Sarayda, Dodola Şehrazad rolünü üstlenmeye devam ediyor – bitmek bilmez bir arzusu olan, ve her birlikte olduğu kadından bir gün içinde sıkılan karikatürize edilmiş Sultan’ı eğlendirmeyi başaran tek kişi olan Dodola, Zam’dan ayrı kaldığı sürenin tamamını bu sarayda geçiriyor – hatta bu süre içinde bir çocuk sahibi bile oluyor, fakat saray yaşamının bunaltısı ve Zam’dan uzak kalmanın acısıyla bu çocuğu bir türlü sahiplenemiyor, çocuğu da birkaç yıl yaşadıktan sonra Sultan’a karşı bir komplo içinde öldürülüyor.

Zam’in hayatı ise, hem siyahi olarak daha alt bir sosyal sınıfta bulunduğu, hem de Dodola’dan ayrı kalmanın üstüne, açlık gibi, susuzluk gibi çok daha önemli sıkıntılarla dolu olduğu için, daha zor geçiyor. Onun hayatının en önemli noktası ise, Dodola’ya duyduğu arzunun pişmanlığından, kendisini kadın gibi hisseden bir grup insana katılması, ve cinsel organını keserek onlardan biri olması oluyor. Daha sonra, o da buradan kaçırılarak bir “Harem Ağası” olarak çalışmak için saraya getiriliyor, ve Dodola’yla burada yeniden bir araya geliyorlar.
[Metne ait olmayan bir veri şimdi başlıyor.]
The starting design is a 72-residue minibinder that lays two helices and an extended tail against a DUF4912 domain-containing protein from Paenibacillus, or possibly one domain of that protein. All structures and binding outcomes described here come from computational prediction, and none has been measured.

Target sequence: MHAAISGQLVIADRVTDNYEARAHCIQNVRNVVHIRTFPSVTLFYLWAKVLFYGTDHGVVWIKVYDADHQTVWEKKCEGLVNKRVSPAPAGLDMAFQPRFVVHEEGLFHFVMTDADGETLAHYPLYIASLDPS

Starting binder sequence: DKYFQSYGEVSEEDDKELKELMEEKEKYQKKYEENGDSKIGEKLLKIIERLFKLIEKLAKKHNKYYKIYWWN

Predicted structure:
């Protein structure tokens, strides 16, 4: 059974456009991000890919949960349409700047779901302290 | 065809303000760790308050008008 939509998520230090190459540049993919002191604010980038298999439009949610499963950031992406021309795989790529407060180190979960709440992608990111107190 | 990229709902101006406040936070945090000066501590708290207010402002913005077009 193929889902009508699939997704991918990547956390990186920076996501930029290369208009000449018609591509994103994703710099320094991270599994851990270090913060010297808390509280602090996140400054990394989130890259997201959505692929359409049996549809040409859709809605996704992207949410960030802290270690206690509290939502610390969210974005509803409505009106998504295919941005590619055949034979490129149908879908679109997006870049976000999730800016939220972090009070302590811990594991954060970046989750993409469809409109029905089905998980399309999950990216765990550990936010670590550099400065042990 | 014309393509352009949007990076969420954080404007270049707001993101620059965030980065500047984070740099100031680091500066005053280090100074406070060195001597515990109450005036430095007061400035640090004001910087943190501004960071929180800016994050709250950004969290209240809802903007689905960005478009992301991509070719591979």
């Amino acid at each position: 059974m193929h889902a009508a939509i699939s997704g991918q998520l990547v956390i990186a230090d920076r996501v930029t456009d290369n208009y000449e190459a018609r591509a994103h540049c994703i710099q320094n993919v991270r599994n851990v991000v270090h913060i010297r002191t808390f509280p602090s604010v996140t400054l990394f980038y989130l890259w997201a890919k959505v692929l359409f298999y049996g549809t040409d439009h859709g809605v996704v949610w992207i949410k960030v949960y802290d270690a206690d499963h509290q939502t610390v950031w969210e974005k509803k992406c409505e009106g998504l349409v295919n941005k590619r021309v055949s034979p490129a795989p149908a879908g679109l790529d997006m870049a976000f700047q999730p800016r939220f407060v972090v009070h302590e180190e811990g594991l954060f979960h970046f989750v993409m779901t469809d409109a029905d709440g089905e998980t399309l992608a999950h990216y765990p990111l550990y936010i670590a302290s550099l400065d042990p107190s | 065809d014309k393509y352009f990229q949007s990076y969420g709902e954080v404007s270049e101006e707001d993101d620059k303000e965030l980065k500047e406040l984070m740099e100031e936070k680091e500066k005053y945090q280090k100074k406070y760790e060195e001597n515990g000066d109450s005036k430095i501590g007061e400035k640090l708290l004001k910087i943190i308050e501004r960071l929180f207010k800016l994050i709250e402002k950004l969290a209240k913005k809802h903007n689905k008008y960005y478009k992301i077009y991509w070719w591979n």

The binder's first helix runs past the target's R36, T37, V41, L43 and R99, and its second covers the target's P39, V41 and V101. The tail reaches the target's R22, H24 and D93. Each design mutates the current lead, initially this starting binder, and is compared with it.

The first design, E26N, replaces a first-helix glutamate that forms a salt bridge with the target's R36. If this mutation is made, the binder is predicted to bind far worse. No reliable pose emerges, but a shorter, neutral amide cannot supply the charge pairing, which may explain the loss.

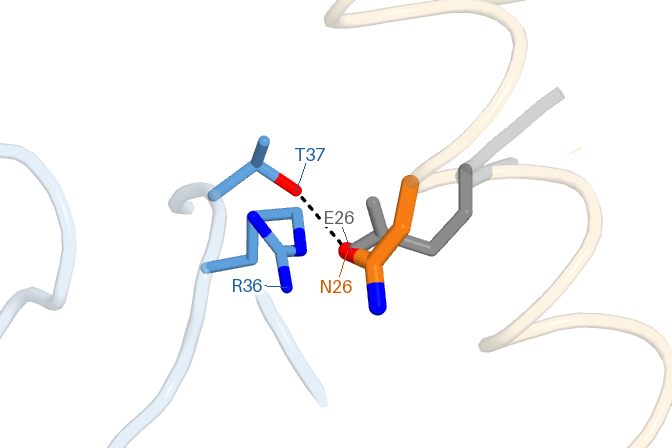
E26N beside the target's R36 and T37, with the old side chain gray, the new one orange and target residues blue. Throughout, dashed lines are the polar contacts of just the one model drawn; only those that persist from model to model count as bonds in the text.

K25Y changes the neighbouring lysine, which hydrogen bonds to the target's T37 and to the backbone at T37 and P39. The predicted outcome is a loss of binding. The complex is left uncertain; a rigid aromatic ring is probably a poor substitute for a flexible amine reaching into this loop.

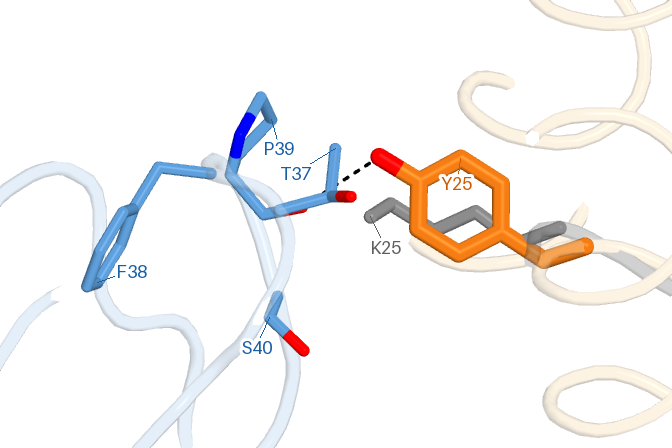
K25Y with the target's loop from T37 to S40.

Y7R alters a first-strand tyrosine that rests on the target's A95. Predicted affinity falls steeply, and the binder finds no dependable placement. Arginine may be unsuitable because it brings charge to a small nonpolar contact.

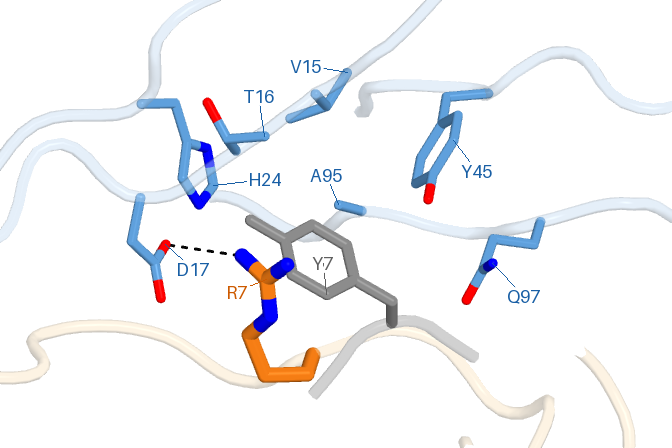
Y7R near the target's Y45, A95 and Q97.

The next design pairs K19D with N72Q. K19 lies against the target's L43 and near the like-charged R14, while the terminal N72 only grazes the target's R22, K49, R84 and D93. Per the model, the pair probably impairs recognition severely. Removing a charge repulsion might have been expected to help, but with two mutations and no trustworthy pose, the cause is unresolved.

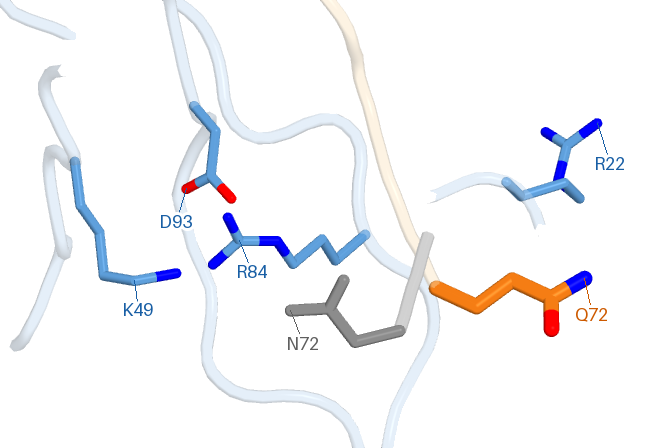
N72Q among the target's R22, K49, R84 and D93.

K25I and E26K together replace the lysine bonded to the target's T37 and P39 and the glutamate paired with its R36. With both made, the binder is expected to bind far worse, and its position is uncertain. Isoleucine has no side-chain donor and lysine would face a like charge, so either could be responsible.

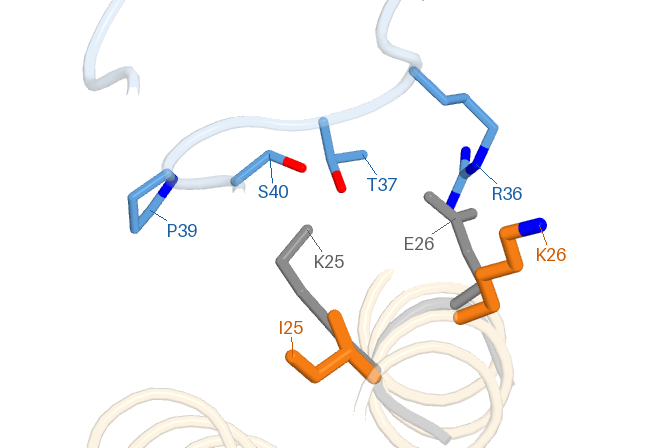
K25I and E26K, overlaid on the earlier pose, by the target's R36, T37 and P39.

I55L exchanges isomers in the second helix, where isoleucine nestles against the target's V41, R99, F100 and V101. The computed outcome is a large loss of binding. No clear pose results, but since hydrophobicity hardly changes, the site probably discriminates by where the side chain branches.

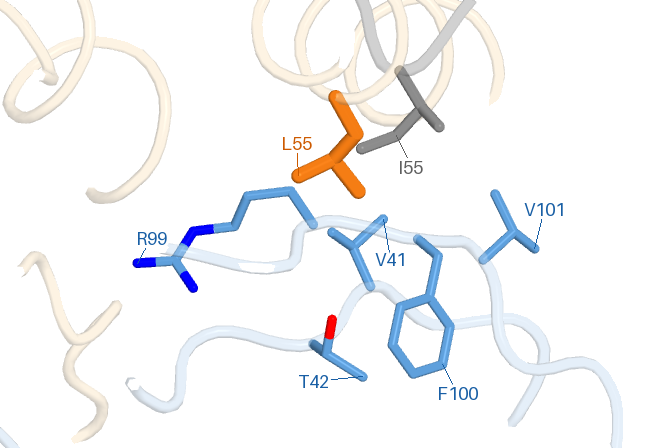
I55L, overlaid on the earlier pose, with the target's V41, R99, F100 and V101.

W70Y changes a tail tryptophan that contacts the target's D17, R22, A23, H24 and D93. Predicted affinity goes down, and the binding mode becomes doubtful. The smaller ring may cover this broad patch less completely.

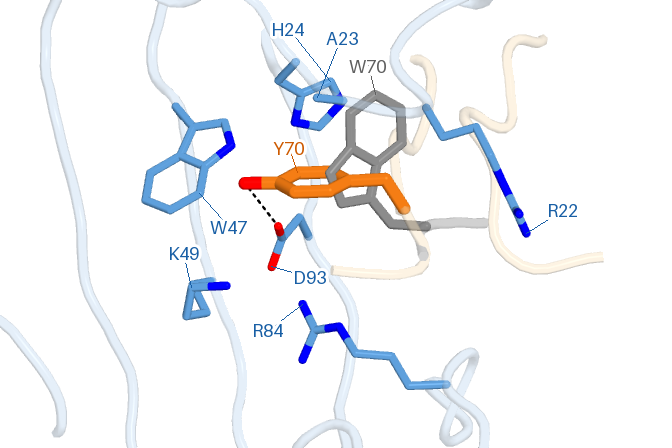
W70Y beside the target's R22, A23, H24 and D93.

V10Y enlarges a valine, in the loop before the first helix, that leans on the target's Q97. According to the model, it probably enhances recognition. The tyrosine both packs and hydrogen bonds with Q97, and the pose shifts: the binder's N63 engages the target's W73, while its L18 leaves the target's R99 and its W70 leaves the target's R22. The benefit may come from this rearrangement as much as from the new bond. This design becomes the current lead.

700 sayfalık hikayenin tamamını burada anlatmanın bir mantığı yok. Habibi, temel olarak Zam ve Dodola’nın bundan sonra iki yetişkin olarak karşılaşmalarına, ve birbirlerini seven iki insan olarak hayatlarına devam etmelerine yoğunlaşıyor – fakat Zam’in durumundan dolayı, Thompson, başta da tırnak içinde yazdığım gibi, “sevgi”yi günümüz anlayışından farklı bir şekilde, cinsellikten bir anlamda soyutlayarak kurguluyor. Zam ile Dodola arasındaki sevgi, daha saf, hatta neredeyse ilahi bir “sevgi” olarak resmediliyor.
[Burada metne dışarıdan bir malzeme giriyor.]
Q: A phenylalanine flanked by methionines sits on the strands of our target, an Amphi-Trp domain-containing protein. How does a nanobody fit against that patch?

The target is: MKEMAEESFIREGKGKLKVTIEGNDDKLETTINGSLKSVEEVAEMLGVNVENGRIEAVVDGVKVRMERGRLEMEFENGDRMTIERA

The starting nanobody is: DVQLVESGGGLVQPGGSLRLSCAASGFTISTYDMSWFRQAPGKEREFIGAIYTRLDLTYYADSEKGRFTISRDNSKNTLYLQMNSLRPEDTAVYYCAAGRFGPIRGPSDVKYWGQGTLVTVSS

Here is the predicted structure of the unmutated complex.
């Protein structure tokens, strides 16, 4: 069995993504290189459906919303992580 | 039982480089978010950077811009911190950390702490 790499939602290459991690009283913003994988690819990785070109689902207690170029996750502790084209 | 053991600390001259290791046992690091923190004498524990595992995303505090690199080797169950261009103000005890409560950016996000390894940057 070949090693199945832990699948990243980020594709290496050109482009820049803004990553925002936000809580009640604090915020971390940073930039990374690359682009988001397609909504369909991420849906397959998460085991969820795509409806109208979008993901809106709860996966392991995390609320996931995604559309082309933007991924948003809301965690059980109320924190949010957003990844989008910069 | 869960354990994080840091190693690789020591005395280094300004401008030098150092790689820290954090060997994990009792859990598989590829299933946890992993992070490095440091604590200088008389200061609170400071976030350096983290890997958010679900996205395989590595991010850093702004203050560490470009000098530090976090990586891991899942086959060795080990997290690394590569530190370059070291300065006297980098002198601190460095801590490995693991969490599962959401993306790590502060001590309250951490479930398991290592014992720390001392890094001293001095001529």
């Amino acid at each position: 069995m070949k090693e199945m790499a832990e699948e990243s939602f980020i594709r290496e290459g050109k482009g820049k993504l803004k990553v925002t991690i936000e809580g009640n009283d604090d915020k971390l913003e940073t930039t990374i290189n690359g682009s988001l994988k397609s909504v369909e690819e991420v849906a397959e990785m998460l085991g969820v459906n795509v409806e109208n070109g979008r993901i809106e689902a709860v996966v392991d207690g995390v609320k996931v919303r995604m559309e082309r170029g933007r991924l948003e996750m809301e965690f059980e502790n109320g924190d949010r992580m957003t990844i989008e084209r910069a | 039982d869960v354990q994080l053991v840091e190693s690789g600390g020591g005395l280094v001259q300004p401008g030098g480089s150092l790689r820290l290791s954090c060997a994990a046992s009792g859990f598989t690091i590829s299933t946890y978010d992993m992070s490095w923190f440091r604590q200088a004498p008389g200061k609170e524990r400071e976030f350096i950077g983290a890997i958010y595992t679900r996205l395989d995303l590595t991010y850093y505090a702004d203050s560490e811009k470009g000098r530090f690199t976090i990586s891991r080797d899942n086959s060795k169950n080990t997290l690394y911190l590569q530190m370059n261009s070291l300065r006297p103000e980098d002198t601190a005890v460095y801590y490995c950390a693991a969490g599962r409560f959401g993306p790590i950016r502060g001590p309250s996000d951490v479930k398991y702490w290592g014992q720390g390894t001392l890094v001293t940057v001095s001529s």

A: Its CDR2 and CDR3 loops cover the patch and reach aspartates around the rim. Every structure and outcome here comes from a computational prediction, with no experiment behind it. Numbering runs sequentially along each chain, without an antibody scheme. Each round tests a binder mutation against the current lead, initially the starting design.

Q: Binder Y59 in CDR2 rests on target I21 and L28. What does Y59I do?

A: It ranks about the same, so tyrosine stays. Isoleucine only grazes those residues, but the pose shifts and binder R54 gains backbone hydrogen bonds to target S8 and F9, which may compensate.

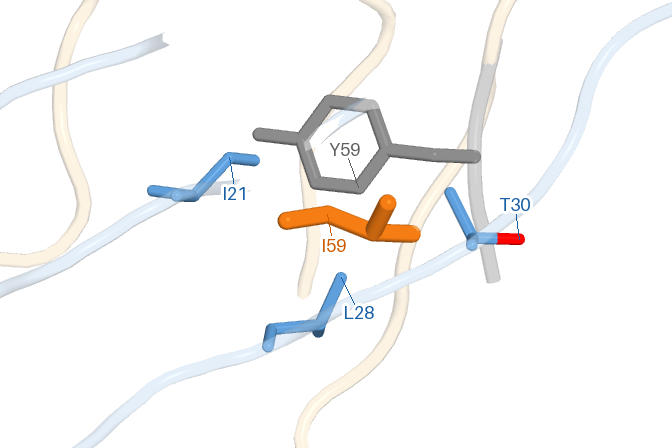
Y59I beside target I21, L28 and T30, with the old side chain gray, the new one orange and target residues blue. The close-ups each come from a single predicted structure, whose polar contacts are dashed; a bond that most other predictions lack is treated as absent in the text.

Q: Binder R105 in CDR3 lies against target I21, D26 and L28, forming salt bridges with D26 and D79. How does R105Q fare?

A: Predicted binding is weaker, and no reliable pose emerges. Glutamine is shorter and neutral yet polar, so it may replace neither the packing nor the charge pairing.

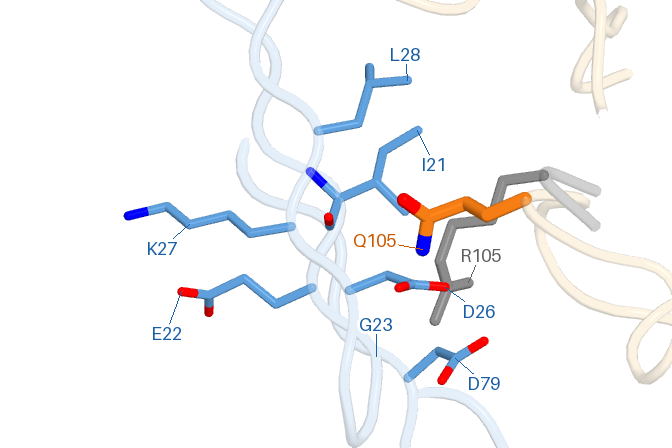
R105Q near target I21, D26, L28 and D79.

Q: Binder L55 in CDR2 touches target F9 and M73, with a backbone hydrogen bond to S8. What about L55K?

Habibi hakkında, farklı açılardan, söylenebilecek pek çok şey var. Bir hikaye okuru olarak baktığınızda, Habibi çok katmanlı, kompleks ve ustaca kurgulanmış bir eser: Modernite ve geçmişin, gerçek ve fantastiğin bir araya getirilmesi, ve bu kurgu içinde iki insanın birbirine karşı duyduğu sevginin anlatılması, Thompson’un muhtemelen en büyük başarısı. Dini veya kültürel bir açıdan baktığınızda, Habibi İslam Kültürünü hem hikaye olarak, hem de görsel olarak iddialı bir şekilde konu alıyor – bunun ne kadar başarılı olduğunu söylemek elbette bana düşmez; fakat Thompson’un en azından görsel açıdan, estetik açısından başarılı olduğu rahatlıkla söylenebilir. Bir çizgi roman okuru olarak baktığınızda ise, alışılagelmişin dışında bir görselliğin haricinde, Thompson’un iddialı bir iş yaptığını söylemek yanlış olmaz. Benim görebildiğim kadarıyla, Craig Thompson’un meydan okuyucu bir tavrı var, “çizgi roman sanatı ile neler yapılabileceğini göstermek,” Thompson’un bu kadar iddialı bir projeye kalkışmasının bir amacı olabilir.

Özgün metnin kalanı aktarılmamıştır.